Entries taken from a collection:
++++++++++++++++++++
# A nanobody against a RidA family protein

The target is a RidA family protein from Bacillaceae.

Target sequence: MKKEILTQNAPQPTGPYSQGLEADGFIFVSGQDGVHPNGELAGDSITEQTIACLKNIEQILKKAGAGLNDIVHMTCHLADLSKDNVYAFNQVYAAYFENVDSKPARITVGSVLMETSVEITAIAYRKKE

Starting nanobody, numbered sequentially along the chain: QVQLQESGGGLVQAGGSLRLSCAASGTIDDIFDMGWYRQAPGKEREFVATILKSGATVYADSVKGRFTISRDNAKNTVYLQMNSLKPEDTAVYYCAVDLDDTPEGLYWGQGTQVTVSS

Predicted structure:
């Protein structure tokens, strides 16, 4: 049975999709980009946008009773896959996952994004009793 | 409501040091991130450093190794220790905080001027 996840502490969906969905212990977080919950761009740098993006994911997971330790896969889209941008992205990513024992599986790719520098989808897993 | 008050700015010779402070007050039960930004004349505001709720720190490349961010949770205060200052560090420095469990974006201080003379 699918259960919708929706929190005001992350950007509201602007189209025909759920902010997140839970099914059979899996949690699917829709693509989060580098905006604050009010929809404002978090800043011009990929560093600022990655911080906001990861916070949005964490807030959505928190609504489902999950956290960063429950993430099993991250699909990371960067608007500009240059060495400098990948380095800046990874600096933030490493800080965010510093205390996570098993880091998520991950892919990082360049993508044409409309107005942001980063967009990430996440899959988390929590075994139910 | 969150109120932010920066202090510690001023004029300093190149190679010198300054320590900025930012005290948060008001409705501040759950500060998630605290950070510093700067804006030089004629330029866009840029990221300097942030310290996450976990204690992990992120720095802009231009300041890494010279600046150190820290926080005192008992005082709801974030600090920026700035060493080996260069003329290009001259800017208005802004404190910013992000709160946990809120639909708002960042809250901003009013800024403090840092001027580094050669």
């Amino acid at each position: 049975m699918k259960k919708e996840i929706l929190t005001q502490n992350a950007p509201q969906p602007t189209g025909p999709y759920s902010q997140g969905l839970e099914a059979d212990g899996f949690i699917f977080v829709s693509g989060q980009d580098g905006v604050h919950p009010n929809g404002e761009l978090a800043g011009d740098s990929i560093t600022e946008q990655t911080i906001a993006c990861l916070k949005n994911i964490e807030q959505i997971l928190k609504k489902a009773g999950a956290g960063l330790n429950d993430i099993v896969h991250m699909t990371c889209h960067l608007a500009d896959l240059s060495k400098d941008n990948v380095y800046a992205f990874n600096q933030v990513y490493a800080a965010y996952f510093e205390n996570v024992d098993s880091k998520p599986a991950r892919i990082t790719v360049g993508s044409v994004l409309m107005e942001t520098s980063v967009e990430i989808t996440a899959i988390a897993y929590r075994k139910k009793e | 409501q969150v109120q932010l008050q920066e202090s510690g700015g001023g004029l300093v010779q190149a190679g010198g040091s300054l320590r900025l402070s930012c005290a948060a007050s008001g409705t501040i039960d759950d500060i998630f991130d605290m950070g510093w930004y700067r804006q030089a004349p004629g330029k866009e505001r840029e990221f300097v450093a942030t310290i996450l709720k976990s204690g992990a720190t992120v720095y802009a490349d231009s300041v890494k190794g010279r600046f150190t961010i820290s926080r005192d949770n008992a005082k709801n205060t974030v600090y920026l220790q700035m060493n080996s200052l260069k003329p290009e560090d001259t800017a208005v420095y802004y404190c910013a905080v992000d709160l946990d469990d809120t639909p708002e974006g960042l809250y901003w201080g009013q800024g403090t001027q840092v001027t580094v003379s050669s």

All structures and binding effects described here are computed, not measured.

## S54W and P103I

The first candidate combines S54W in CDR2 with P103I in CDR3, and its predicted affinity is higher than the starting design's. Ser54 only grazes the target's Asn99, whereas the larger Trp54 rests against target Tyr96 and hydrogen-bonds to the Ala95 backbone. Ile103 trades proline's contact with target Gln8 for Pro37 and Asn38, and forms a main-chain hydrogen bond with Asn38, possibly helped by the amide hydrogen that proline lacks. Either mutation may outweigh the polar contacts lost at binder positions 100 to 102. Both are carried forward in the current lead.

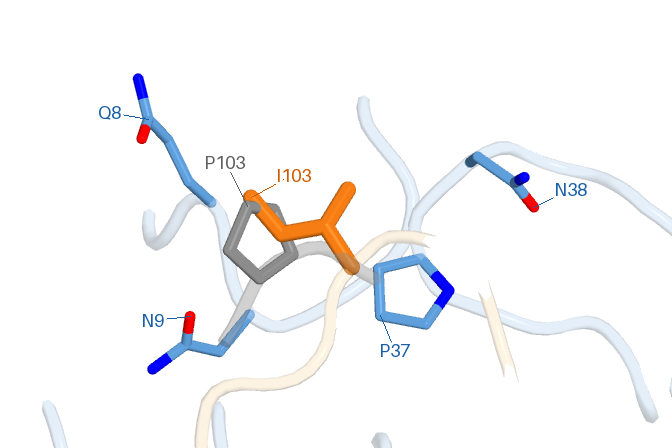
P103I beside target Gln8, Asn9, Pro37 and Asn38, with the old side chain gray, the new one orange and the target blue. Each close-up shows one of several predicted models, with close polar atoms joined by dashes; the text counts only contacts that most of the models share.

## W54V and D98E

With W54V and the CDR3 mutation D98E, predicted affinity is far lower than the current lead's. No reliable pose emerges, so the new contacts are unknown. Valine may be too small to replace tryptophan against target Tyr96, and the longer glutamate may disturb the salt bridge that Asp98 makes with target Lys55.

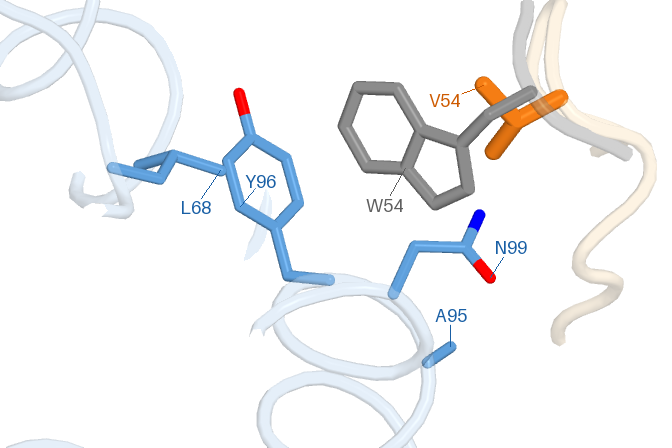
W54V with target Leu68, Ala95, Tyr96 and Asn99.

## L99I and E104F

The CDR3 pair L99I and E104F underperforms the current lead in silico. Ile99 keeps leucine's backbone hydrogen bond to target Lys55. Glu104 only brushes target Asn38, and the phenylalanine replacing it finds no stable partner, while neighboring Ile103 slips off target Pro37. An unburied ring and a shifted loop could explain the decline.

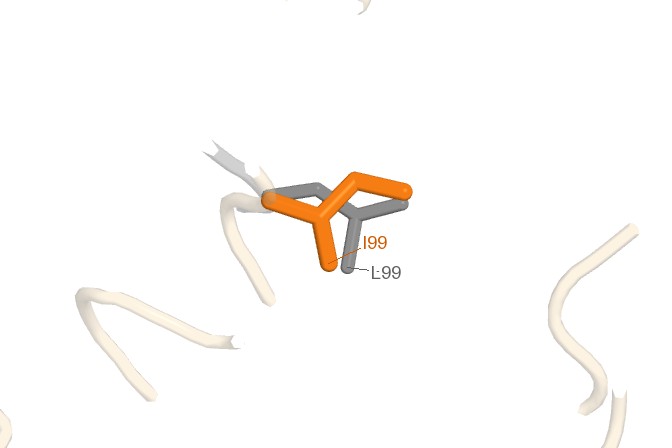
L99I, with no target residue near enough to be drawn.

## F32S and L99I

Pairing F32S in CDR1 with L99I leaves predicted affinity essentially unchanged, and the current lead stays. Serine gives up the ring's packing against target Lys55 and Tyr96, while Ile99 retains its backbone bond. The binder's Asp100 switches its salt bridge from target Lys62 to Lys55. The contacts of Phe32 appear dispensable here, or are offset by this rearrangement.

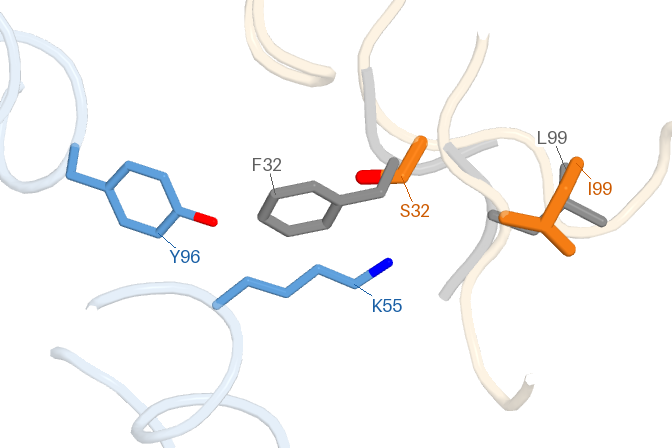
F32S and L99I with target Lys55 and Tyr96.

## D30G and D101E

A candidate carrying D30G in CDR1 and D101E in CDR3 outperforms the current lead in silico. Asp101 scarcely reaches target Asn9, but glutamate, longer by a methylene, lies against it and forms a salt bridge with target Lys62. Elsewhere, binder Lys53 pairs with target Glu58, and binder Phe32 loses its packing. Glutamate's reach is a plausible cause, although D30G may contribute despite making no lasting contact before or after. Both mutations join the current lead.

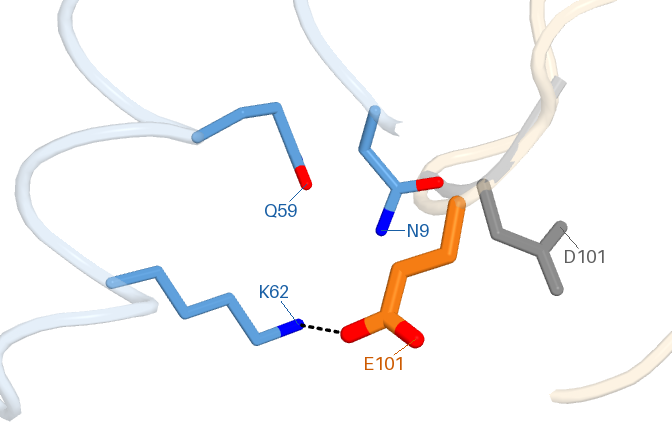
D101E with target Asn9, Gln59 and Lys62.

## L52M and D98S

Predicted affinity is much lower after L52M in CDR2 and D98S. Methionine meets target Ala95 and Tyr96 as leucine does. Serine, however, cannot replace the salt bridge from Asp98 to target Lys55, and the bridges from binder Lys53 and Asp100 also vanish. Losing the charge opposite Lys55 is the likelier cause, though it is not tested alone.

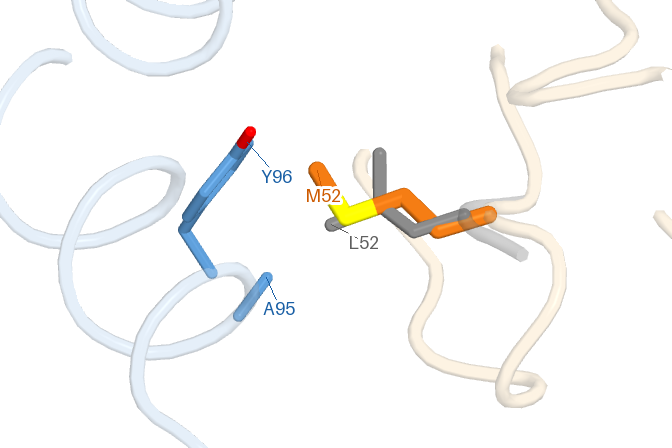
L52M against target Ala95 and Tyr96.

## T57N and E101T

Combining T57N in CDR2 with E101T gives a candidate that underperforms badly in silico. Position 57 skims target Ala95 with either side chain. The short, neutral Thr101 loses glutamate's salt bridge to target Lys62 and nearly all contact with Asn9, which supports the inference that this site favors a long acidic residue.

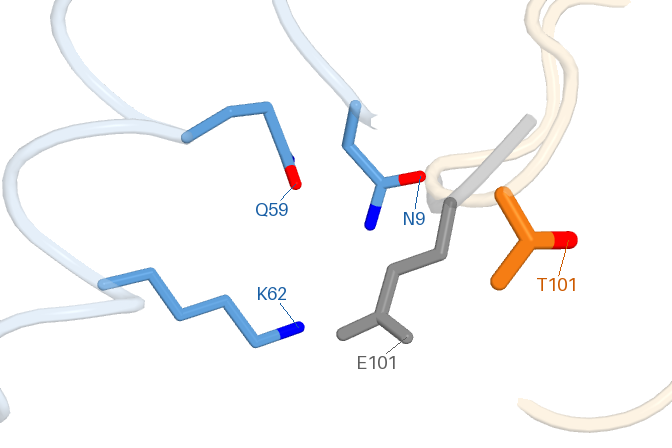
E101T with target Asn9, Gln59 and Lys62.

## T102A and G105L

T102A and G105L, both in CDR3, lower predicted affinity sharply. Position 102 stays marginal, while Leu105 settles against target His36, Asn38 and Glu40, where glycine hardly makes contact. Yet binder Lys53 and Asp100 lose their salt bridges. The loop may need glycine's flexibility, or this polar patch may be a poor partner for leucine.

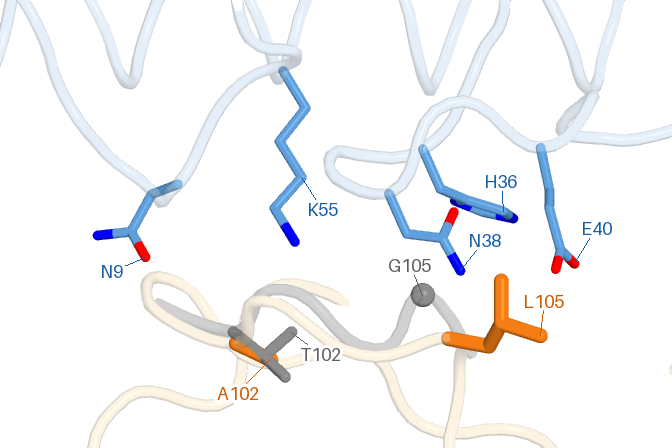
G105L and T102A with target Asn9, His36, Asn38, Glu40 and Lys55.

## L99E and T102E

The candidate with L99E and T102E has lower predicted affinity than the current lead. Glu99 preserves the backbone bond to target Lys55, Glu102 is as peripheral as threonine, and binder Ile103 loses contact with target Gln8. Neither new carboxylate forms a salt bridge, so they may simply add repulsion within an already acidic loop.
++++++++++++++++++++
**EXERCISE**
Print nothing but the lines from the line with "## L99E and T102E" to the last line of the records above. Both of those lines count.

**ANSWER TO THIS TASK**
## L99E and T102E

The candidate with L99E and T102E has lower predicted affinity than the current lead. Glu99 preserves the backbone bond to target Lys55, Glu102 is as peripheral as threonine, and binder Ile103 loses contact with target Gln8. Neither new carboxylate forms a salt bridge, so they may simply add repulsion within an already acidic loop.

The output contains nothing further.